Here’s the deal, only one study (that I know of) demonstrates an increase in the Type IIB(X) population. This study was performed with short, high intensity bouts of sprints. Here’s the reference:

Jansson E, Esbjornsson M, Holm I, et al. (1990) Increase in the proportion of fast-twitch muscle fibers by sprint training in males. Acta Physiol Scand; 140: 359-63.

Unfortunately, no one has been able to replicate the results - and that’s not good.

A general statement can be made regarding fiber types: the more they’re recruited, the more endurance characteristics they’ll exhibit. I hate to make that statement, but based on what’s been published (up to this point), that’s the case.

Actually, it makes sense, if you think about it. When we recruit a certain pool of MUs on a consistent basis, we’re telling our body that they’re important for our needs. As such, the body responds by upregulating metabolic qualities that allow for faster recovery (ie, more oxidative characteristics).

But, I’m not completely convinced that we can’t increase our type IIB/X pool since many power athletes demonstrate huge populations of type IIB/X fibers (relative to normal). The question is: Were they born that way, or did their training enhance the type IIB/X fibers. Since NIH doesn’t consider the answer integral to curing disease, no one knows.

Chad is right on the money. To add a few more things in the context of your questions:

[quote]IHateGymMorons wrote:
He also denies the fact that sedentary and older people have more Type IIb than many trained athletes.[/quote]

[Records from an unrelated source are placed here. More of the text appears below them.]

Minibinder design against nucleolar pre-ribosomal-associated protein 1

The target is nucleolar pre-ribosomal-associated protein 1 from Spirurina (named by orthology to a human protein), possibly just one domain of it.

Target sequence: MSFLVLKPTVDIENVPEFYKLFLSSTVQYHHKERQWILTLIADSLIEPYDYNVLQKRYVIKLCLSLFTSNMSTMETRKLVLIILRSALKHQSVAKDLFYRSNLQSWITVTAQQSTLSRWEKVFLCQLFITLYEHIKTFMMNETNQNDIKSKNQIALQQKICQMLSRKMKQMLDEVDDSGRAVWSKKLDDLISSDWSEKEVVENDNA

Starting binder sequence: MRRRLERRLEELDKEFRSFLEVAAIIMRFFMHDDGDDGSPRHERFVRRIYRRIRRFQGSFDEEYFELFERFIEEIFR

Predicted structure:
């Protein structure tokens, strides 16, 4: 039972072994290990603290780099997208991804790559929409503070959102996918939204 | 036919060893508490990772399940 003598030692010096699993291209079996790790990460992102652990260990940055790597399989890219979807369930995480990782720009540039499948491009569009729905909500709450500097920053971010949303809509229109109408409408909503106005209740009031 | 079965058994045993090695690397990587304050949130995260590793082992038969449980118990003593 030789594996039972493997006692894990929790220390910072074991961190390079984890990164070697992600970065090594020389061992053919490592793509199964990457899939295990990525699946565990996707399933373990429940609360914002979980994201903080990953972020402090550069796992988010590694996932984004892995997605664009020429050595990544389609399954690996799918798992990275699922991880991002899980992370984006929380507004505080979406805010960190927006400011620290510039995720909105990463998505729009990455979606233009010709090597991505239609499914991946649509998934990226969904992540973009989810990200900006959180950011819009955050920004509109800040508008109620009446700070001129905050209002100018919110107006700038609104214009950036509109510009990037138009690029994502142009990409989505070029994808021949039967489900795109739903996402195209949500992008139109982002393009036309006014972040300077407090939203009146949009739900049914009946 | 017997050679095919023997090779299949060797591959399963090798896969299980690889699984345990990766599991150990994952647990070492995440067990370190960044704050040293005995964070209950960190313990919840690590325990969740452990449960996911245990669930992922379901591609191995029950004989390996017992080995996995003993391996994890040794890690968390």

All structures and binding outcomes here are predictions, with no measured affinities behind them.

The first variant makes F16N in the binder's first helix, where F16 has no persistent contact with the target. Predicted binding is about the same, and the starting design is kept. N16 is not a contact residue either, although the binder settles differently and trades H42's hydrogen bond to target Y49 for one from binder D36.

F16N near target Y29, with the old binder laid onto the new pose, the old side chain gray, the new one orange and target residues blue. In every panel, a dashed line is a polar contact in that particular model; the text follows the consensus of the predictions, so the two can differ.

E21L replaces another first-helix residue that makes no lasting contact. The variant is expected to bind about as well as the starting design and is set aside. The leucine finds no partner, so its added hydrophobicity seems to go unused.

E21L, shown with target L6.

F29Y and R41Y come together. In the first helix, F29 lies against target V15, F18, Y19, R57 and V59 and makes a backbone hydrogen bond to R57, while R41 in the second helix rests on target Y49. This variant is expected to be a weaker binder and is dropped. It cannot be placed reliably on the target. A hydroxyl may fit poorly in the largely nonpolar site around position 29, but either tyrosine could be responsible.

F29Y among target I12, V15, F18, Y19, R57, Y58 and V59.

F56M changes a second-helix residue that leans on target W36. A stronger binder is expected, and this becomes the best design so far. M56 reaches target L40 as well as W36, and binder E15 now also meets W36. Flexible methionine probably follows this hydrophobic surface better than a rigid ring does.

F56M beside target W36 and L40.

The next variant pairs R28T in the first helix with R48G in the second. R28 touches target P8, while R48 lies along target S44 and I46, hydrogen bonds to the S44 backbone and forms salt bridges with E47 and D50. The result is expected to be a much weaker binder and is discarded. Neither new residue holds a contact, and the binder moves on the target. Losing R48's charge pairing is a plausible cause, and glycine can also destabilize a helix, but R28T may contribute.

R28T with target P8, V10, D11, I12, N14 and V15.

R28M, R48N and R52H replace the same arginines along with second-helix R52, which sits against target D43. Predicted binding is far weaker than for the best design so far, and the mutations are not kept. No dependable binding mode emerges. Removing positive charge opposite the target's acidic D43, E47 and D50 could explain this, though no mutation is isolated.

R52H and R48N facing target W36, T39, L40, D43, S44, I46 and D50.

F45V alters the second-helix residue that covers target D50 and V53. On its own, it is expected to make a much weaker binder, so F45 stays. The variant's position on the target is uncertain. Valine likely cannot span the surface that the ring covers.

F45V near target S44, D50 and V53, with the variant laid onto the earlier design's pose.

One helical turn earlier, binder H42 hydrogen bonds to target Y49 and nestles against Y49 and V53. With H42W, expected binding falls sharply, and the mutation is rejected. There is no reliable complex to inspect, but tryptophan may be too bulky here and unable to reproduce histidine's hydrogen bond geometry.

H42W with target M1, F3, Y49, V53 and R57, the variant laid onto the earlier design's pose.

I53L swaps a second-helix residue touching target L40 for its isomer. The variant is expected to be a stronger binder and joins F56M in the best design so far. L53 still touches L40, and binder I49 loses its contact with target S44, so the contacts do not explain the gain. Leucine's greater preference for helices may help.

In these studies, this problem is more than alleviated by the fact that the athlete’s fibers are much larger and neuromuscular coordination is dramatically enhanced (just because you have the IIb doesn’t mean that you’re efficient at recruiting them).

The only way to increase IIb fibers is to detrain. This is one reason why some people have hypothesized that the way to create the ultimate sprinter is to train them on Earth and then send them into outer space (or put on bed rest) for a short period of time to allow for conversion back to IIb. In an ideal scenario, neuromuscular proficiency and muscle size would be preserved in this short period while optimizing fiber qualities. Any volunteers? :slight_smile:

I would encourage you to read everything from Robert Staron (Ohio University) that you can find on Pubmed.

Yeah I’ve read a bunch of Staron and everything pretty much points to a IIb- IIa shift. They even trained subject intensely and used a 1RM max effort day. The results… Hypertrophy in all fibers and a substantial shift from IIb to IIa fibers in just 2 weeks!

The detraining is a great method. I’ve recently detrained because of tendonitis and a ligament injury from power cleaning, man I’m making some great progress now, in both size and strength. It’s just been 2 weeks since I’ve been back too.

I really want to know if the fibers, after shifting, show any signs of ever being a type IIb. Or, are they identical to IIa in every way. Does it appear as if IIa comes out of no where? Can a gradual shift be seen in intermediate isoforms that show the slow transformation in enzymatic qualities
I like the recovery theory, the muscle needs the mitochondria as well as the anaerobic capacity. This explains it in my book.